Inmates at a Perthshire prison are helping train man’s best friend to support the daily lives of dementia sufferers, as part of their rehabilitation.
The new dog-training programme at HMP Castle Huntly is a joint collaboration between Paws for Progress, the Dementia Dog Project and the Scottish Prison Service.
The scheme aims to prepare men in custody at the Longforgan site for life back in the outside world through a canine training course, which also equips the dogs for life with people living with dementia.
Inmates have now started training dogs to perform key tasks for people with the debilitating condition, from opening doors to even helping remove articles of clothing.
The project was officially launched at HMP Castle Huntly yesterday, with the pooches showing off their incredible skills.
Visiting the prison site yesterday, grandparents Glenys and Ken Will of Arbroath said their dementia dog, Kaspa, had completely changed their lives.
Mr Will, 83, was diagnosed with vascular dementia several years ago and described his life before his four-legged companion as a “dark hole”.
Mrs Will, 71, added: “Life was just unbearable.
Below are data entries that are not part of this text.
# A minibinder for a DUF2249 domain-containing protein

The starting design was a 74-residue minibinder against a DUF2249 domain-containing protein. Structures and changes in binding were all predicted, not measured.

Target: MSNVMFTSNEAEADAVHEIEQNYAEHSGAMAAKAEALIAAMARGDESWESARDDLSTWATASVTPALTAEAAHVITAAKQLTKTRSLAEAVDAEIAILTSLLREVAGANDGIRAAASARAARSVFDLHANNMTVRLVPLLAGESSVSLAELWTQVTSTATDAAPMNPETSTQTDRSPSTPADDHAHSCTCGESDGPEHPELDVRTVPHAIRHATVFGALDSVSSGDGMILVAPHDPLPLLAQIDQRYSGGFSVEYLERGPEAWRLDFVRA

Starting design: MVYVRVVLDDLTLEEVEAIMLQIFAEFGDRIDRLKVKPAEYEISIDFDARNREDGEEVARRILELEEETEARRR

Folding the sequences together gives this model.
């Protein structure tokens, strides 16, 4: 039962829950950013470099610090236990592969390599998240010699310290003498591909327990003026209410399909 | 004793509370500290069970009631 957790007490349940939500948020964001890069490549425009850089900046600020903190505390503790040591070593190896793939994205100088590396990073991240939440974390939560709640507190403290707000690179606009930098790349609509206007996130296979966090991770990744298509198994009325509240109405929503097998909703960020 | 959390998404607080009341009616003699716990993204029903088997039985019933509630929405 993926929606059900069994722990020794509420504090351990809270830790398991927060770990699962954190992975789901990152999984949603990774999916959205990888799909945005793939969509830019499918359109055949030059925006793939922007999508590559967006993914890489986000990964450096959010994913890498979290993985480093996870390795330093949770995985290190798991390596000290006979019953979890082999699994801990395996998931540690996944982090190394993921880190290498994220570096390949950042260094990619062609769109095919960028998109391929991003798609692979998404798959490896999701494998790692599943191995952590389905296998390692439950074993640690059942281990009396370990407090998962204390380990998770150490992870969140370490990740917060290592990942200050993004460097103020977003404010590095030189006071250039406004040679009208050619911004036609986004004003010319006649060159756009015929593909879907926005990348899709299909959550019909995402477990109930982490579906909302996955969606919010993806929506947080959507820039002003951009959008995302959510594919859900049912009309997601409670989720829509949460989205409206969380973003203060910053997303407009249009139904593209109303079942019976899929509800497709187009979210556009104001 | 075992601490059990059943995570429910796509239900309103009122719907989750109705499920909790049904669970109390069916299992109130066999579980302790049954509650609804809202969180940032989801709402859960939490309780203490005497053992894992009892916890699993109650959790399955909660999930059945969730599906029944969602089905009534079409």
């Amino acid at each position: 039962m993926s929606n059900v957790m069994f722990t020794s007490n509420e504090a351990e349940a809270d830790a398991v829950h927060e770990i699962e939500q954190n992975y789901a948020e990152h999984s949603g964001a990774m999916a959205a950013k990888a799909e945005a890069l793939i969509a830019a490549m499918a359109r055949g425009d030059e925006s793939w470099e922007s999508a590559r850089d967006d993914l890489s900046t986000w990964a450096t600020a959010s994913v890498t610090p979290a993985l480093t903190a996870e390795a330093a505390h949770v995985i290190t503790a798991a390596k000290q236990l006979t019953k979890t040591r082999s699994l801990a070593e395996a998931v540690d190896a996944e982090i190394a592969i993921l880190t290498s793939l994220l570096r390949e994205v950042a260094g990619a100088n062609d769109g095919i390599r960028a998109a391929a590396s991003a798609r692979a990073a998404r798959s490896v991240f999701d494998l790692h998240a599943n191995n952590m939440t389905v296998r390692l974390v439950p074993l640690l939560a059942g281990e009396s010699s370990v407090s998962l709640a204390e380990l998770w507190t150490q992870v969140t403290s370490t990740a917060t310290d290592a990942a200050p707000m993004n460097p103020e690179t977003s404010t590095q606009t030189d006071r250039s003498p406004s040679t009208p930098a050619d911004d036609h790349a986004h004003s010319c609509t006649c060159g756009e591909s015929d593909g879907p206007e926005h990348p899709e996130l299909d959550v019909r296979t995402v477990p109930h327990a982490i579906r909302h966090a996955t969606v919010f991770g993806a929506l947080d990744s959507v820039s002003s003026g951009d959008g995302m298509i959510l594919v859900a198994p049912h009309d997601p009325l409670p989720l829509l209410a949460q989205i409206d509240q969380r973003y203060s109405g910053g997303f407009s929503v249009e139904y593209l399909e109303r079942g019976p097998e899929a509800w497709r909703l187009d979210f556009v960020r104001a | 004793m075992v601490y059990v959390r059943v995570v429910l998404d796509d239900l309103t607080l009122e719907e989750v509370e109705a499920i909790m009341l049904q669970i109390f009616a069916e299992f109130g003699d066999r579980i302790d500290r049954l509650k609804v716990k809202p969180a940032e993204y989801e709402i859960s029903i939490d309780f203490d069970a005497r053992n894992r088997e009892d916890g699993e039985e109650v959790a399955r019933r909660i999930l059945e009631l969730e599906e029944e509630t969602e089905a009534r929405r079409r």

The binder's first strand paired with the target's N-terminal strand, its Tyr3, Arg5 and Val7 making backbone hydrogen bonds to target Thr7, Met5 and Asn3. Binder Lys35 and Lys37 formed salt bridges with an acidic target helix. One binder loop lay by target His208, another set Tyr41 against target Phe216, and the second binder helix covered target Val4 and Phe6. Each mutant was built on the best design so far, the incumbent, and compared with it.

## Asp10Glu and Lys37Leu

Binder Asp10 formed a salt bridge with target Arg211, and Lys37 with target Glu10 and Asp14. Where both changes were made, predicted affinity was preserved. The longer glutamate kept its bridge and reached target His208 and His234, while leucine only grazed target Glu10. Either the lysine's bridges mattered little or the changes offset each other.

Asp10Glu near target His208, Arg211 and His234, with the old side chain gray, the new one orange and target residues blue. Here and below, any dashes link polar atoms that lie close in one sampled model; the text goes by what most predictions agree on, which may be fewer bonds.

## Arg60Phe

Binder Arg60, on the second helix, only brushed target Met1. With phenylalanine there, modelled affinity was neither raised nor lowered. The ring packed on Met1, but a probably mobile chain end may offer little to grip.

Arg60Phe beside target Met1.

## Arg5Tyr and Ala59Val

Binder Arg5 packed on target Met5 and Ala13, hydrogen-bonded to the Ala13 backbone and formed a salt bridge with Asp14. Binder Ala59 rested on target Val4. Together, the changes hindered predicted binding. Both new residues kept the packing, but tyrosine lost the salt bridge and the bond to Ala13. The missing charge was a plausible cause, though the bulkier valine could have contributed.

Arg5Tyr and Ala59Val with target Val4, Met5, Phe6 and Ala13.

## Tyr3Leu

Kaspa’s changed our lives around. He brings the mail, he brings the post, the alarm goes off and he brings Ken’s medicine pouch.
“Ken also has mini-strokes, they last about 20 minutes. He’ll paw at me and I’ll know there is something wrong, and he’ll just lie on Ken’s feet until they pass. He won’t move.
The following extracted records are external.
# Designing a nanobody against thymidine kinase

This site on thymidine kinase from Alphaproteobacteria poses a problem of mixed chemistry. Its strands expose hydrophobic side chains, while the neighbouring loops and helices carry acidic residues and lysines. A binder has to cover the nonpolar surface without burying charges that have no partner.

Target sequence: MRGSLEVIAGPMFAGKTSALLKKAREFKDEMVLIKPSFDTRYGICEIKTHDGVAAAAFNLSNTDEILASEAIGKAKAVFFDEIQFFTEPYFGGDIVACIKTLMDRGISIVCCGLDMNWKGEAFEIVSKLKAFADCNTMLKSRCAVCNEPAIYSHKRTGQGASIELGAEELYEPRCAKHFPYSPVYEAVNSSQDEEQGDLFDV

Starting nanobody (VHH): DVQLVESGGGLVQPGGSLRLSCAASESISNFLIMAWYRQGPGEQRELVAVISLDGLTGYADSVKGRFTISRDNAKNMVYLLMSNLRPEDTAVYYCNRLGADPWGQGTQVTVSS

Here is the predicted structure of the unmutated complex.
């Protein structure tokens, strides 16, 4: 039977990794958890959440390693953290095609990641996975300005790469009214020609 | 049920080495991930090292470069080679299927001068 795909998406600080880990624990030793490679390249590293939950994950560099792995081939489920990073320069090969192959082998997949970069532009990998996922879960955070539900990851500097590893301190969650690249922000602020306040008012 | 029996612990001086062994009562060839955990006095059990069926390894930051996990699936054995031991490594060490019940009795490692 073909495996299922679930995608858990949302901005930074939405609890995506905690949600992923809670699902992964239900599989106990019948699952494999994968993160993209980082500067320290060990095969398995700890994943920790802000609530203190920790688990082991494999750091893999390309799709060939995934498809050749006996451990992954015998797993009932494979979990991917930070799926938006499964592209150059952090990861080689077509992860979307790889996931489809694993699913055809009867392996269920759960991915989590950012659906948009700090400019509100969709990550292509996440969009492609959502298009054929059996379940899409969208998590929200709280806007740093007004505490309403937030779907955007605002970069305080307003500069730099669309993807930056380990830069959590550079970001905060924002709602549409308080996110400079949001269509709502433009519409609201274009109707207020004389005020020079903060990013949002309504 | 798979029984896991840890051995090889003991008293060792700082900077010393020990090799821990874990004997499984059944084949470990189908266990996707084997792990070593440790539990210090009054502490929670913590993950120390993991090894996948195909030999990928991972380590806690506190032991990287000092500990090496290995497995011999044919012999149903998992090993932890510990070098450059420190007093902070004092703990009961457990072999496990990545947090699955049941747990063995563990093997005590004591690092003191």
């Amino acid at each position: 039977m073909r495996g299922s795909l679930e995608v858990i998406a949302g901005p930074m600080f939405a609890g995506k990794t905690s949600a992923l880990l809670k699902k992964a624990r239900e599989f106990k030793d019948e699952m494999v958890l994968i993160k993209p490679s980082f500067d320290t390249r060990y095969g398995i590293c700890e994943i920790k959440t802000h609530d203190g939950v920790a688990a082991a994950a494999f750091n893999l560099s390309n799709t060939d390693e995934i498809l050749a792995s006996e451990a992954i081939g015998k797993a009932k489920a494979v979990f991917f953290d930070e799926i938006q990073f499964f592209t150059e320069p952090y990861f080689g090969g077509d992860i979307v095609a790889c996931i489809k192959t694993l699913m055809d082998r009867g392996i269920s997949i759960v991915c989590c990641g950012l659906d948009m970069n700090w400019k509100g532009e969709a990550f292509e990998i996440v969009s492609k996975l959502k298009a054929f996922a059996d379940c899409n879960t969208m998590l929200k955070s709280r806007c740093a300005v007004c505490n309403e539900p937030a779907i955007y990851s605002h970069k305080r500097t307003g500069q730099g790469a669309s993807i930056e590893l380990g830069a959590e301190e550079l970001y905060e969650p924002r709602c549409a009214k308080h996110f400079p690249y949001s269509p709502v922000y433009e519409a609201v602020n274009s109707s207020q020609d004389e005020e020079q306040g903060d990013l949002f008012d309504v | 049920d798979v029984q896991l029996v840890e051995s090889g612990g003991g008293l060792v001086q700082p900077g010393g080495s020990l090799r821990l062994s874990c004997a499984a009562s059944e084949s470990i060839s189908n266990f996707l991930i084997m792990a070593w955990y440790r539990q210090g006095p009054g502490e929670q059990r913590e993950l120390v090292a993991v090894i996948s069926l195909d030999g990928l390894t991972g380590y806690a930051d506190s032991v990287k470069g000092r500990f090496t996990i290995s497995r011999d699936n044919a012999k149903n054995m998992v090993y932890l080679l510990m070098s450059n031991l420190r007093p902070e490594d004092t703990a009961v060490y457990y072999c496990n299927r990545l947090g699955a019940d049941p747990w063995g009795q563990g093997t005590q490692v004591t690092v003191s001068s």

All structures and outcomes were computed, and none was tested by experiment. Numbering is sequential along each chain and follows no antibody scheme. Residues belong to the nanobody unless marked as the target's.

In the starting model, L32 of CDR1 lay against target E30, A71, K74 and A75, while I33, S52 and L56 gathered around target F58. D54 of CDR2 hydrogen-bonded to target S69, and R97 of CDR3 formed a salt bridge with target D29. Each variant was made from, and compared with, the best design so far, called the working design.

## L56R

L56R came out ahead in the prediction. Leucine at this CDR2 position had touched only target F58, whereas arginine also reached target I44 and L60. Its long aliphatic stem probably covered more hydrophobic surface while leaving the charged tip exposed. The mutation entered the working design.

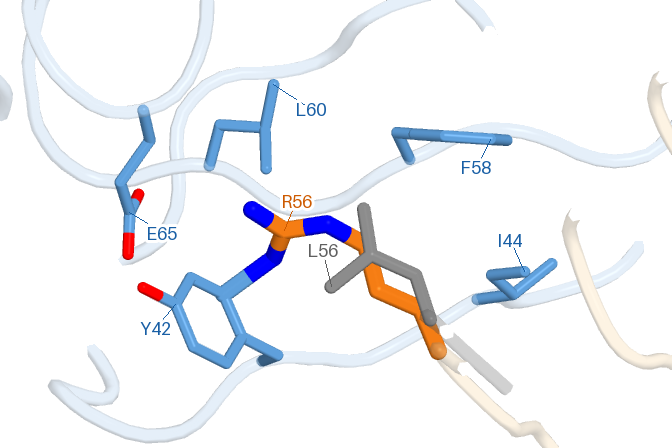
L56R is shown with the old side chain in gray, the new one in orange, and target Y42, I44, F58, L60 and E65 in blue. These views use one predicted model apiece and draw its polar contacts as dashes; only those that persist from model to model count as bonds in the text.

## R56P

“The only way I can describe it is like we had a bracelet, we lost that link, and this is the missing link. Ken’s never alone for a second.”
Frank Benham’s wife, Maureen, also suffered from dementia before she passed away last year.
The 78-year-old, of Marywell, said their dementia dog Oscar had brought about immense improvements in the final years of her life.
He added: “We just fell in love with him right away. My wife, the first thing she lost with dementia was communication skills. She failed to speak to me. Within one week of having the dog I’m in the bedroom (and I said), ‘who’s she talking to?’ She was talking to Oscar.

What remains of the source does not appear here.